BEGIN Dataset records

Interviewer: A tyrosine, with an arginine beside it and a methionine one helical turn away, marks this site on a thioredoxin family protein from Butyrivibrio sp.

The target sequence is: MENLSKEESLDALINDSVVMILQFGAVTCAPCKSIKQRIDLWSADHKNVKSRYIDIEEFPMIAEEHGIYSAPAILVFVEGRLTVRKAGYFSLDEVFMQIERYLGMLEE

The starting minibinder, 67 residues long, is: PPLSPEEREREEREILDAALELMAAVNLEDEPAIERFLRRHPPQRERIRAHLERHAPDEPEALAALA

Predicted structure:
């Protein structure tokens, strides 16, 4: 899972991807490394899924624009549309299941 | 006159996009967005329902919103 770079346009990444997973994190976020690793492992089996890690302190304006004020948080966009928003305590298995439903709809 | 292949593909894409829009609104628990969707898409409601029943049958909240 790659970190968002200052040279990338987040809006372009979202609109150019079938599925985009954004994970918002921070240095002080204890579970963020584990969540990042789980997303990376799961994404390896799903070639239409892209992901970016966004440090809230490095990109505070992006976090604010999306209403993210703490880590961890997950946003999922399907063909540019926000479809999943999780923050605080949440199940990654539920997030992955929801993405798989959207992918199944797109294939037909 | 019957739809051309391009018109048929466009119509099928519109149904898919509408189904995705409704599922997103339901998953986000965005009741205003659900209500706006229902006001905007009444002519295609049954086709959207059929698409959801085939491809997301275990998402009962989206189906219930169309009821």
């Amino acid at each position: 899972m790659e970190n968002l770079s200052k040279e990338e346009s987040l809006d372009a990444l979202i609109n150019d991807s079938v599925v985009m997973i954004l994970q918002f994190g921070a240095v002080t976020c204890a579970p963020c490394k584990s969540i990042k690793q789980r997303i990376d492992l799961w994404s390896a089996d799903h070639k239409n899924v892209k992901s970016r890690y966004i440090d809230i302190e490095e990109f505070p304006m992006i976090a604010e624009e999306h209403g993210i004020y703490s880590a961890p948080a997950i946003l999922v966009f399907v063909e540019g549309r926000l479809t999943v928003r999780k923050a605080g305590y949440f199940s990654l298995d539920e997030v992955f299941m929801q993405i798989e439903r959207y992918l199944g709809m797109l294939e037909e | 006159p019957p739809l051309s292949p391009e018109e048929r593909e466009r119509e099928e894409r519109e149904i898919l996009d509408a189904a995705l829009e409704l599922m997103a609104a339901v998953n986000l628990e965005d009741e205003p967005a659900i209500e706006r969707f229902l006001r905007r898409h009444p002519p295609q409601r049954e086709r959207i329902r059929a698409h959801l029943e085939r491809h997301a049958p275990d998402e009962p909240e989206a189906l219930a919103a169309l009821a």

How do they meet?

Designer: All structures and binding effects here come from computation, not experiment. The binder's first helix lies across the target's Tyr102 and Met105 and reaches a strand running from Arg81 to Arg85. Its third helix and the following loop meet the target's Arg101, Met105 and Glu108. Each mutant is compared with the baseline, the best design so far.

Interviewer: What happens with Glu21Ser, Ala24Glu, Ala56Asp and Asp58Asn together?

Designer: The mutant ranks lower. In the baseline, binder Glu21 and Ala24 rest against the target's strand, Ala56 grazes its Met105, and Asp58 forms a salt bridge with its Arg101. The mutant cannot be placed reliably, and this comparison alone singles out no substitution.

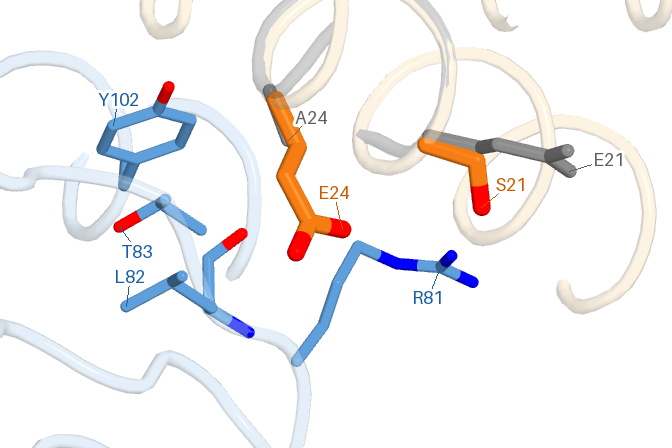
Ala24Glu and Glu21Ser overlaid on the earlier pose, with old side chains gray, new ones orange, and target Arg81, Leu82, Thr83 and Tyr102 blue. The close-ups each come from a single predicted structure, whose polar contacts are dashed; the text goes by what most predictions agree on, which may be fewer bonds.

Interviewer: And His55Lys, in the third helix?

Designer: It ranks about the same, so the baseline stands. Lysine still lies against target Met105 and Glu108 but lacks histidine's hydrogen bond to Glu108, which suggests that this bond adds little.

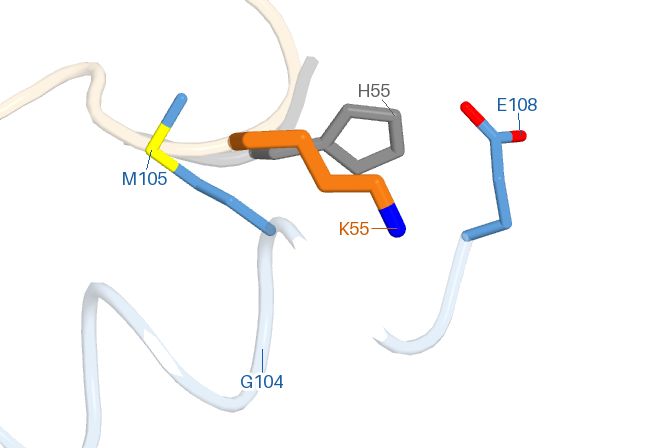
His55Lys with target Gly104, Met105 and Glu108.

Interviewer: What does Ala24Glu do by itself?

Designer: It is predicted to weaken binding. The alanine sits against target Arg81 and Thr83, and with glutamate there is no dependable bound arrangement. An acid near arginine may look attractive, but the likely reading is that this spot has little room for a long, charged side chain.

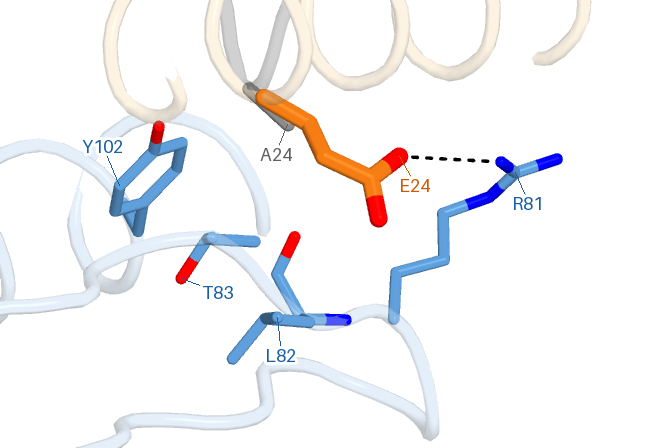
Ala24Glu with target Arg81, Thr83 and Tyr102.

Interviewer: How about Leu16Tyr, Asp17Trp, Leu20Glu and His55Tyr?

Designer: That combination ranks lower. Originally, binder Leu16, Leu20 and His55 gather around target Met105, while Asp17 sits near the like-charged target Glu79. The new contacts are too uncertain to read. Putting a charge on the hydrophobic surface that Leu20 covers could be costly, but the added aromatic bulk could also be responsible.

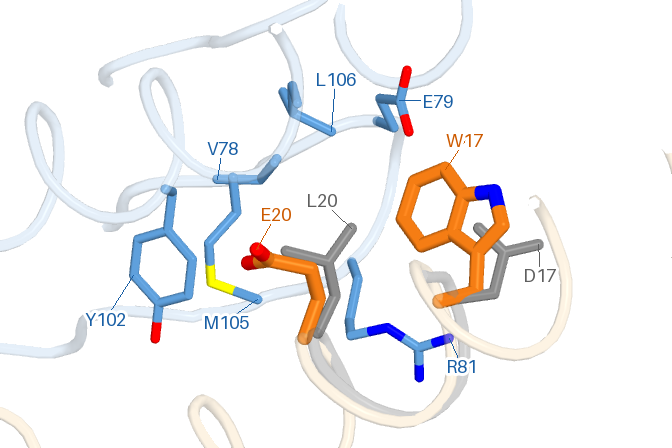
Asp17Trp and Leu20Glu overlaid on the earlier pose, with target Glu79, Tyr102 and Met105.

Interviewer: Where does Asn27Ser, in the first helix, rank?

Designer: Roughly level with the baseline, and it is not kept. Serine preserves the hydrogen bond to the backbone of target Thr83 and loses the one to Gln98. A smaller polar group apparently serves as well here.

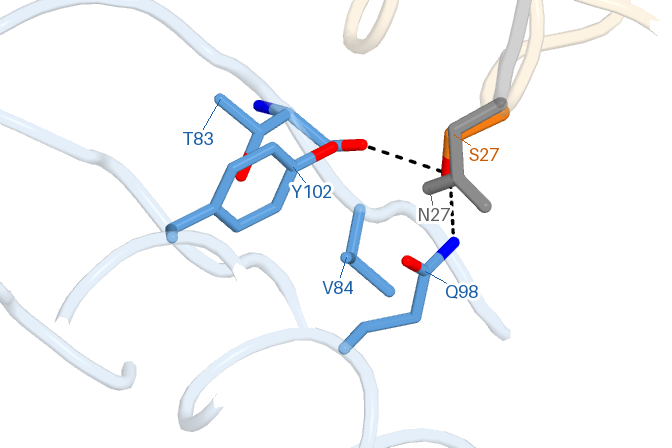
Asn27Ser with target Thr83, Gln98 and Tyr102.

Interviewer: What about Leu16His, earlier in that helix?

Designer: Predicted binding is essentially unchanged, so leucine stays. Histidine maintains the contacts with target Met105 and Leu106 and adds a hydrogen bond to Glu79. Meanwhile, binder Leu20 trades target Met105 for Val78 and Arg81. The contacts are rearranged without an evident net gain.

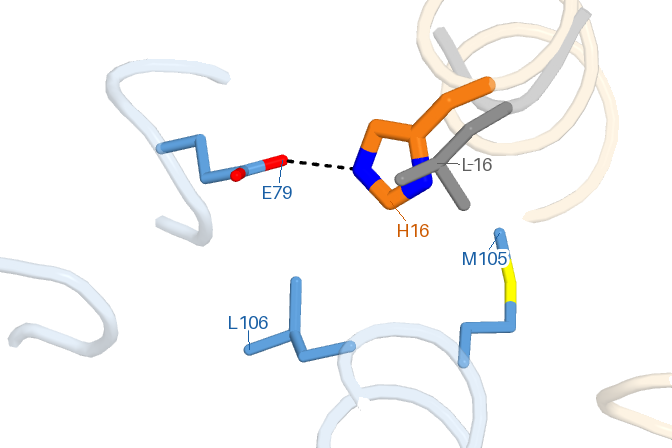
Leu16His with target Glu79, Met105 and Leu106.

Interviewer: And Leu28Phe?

END Dataset records

* **Required work**: In the listing above, find the line containing "Interviewer: What happens" and the line containing "Ala24Glu and Glu21Ser"; print those lines and every line between them exactly, leaving out pictures.

* **Solution for this task**:
Interviewer: What happens with Glu21Ser, Ala24Glu, Ala56Asp and Asp58Asn together?

Designer: The mutant ranks lower. In the baseline, binder Glu21 and Ala24 rest against the target's strand, Ala56 grazes its Met105, and Asp58 forms a salt bridge with its Arg101. The mutant cannot be placed reliably, and this comparison alone singles out no substitution.

Ala24Glu and Glu21Ser overlaid on the earlier pose, with old side chains gray, new ones orange, and target Arg81, Leu82, Thr83 and Tyr102 blue. The close-ups each come from a single predicted structure, whose polar contacts are dashed; the text goes by what most predictions agree on, which may be fewer bonds.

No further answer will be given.